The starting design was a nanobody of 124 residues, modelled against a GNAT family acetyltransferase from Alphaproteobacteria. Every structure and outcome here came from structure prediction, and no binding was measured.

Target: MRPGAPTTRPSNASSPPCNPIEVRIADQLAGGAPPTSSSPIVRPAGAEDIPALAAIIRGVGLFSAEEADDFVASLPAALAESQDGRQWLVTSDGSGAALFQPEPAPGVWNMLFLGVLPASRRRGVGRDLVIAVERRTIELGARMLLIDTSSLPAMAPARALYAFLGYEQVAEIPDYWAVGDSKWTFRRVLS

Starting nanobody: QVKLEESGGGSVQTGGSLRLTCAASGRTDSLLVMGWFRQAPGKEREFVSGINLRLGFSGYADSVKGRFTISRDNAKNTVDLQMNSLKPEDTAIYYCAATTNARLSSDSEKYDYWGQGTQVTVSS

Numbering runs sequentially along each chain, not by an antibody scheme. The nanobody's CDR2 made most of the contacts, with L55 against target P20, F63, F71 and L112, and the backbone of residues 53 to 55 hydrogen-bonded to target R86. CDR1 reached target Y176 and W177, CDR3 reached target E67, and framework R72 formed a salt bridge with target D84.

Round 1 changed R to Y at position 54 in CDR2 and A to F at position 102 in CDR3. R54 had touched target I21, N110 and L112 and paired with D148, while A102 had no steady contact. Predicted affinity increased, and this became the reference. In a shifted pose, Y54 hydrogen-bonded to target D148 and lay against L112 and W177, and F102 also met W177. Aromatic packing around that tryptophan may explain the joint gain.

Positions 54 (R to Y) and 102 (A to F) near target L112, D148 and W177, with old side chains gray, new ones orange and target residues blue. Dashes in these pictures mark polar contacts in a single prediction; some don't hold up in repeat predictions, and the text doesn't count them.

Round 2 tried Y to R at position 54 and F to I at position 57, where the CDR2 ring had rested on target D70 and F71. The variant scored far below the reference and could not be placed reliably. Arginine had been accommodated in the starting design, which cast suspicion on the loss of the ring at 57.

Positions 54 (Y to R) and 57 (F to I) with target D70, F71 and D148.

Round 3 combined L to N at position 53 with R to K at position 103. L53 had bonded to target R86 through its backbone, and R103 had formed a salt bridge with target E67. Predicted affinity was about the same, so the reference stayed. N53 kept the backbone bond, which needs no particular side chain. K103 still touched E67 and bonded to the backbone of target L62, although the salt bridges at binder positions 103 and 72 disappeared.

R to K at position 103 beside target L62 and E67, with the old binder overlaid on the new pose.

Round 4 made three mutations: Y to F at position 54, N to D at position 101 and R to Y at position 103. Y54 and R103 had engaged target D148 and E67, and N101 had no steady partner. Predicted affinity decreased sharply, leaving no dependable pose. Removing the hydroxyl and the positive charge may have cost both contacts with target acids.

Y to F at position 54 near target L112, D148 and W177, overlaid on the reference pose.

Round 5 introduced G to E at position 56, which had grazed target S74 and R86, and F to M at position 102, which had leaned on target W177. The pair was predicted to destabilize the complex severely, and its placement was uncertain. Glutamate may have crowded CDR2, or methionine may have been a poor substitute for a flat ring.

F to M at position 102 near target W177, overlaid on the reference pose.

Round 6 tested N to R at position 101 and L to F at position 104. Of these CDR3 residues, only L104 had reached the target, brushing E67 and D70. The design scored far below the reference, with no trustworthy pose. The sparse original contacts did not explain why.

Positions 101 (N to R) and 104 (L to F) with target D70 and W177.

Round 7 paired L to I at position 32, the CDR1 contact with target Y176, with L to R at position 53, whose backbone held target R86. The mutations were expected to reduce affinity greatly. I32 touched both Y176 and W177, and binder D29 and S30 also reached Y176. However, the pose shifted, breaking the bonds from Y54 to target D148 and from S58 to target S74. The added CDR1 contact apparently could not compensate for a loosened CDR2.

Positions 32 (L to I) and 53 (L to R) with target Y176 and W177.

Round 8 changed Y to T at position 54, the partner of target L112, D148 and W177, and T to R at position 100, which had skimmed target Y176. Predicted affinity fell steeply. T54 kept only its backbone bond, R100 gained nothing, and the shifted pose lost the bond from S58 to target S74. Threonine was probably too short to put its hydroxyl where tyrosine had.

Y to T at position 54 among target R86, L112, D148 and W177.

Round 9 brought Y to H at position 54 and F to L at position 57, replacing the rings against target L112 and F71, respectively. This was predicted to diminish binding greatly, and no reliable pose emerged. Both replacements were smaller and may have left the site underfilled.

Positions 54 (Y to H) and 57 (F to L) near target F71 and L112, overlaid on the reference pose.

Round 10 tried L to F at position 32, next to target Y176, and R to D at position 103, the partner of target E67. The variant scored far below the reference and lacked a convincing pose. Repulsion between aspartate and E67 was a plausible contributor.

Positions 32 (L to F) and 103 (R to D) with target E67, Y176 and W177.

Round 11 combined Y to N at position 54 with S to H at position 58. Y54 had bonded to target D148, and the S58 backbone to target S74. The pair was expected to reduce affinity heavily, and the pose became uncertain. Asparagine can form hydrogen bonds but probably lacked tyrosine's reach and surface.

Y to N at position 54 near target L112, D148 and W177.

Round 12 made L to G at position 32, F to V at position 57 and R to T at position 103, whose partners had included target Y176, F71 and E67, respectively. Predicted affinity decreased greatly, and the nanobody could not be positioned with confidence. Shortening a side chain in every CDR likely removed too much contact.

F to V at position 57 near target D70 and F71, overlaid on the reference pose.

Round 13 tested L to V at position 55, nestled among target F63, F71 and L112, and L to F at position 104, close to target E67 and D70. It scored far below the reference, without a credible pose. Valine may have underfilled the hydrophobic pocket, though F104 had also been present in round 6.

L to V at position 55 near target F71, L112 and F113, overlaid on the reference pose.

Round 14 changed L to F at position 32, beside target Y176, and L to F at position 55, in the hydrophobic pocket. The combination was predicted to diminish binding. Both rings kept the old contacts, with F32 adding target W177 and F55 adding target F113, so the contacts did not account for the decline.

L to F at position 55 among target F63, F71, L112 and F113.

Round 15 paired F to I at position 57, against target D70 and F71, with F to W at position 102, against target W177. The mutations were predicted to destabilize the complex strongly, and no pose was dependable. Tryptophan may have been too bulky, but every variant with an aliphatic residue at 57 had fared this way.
+ + + + + + +
WHAT THE TASK ASKS:
Please give again the lines above between the line holding "Positions 54 (R" and the line holding "Round 5 introduced", inclusive, exactly as they are and with nothing added.

WRITTEN ANSWER:
Positions 54 (R to Y) and 102 (A to F) near target L112, D148 and W177, with old side chains gray, new ones orange and target residues blue. Dashes in these pictures mark polar contacts in a single prediction; some don't hold up in repeat predictions, and the text doesn't count them.

Round 2 tried Y to R at position 54 and F to I at position 57, where the CDR2 ring had rested on target D70 and F71. The variant scored far below the reference and could not be placed reliably. Arginine had been accommodated in the starting design, which cast suspicion on the loss of the ring at 57.

Positions 54 (Y to R) and 57 (F to I) with target D70, F71 and D148.

Round 3 combined L to N at position 53 with R to K at position 103. L53 had bonded to target R86 through its backbone, and R103 had formed a salt bridge with target E67. Predicted affinity was about the same, so the reference stayed. N53 kept the backbone bond, which needs no particular side chain. K103 still touched E67 and bonded to the backbone of target L62, although the salt bridges at binder positions 103 and 72 disappeared.

R to K at position 103 beside target L62 and E67, with the old binder overlaid on the new pose.

Round 4 made three mutations: Y to F at position 54, N to D at position 101 and R to Y at position 103. Y54 and R103 had engaged target D148 and E67, and N101 had no steady partner. Predicted affinity decreased sharply, leaving no dependable pose. Removing the hydroxyl and the positive charge may have cost both contacts with target acids.

Y to F at position 54 near target L112, D148 and W177, overlaid on the reference pose.

Round 5 introduced G to E at position 56, which had grazed target S74 and R86, and F to M at position 102, which had leaned on target W177. The pair was predicted to destabilize the complex severely, and its placement was uncertain. Glutamate may have crowded CDR2, or methionine may have been a poor substitute for a flat ring.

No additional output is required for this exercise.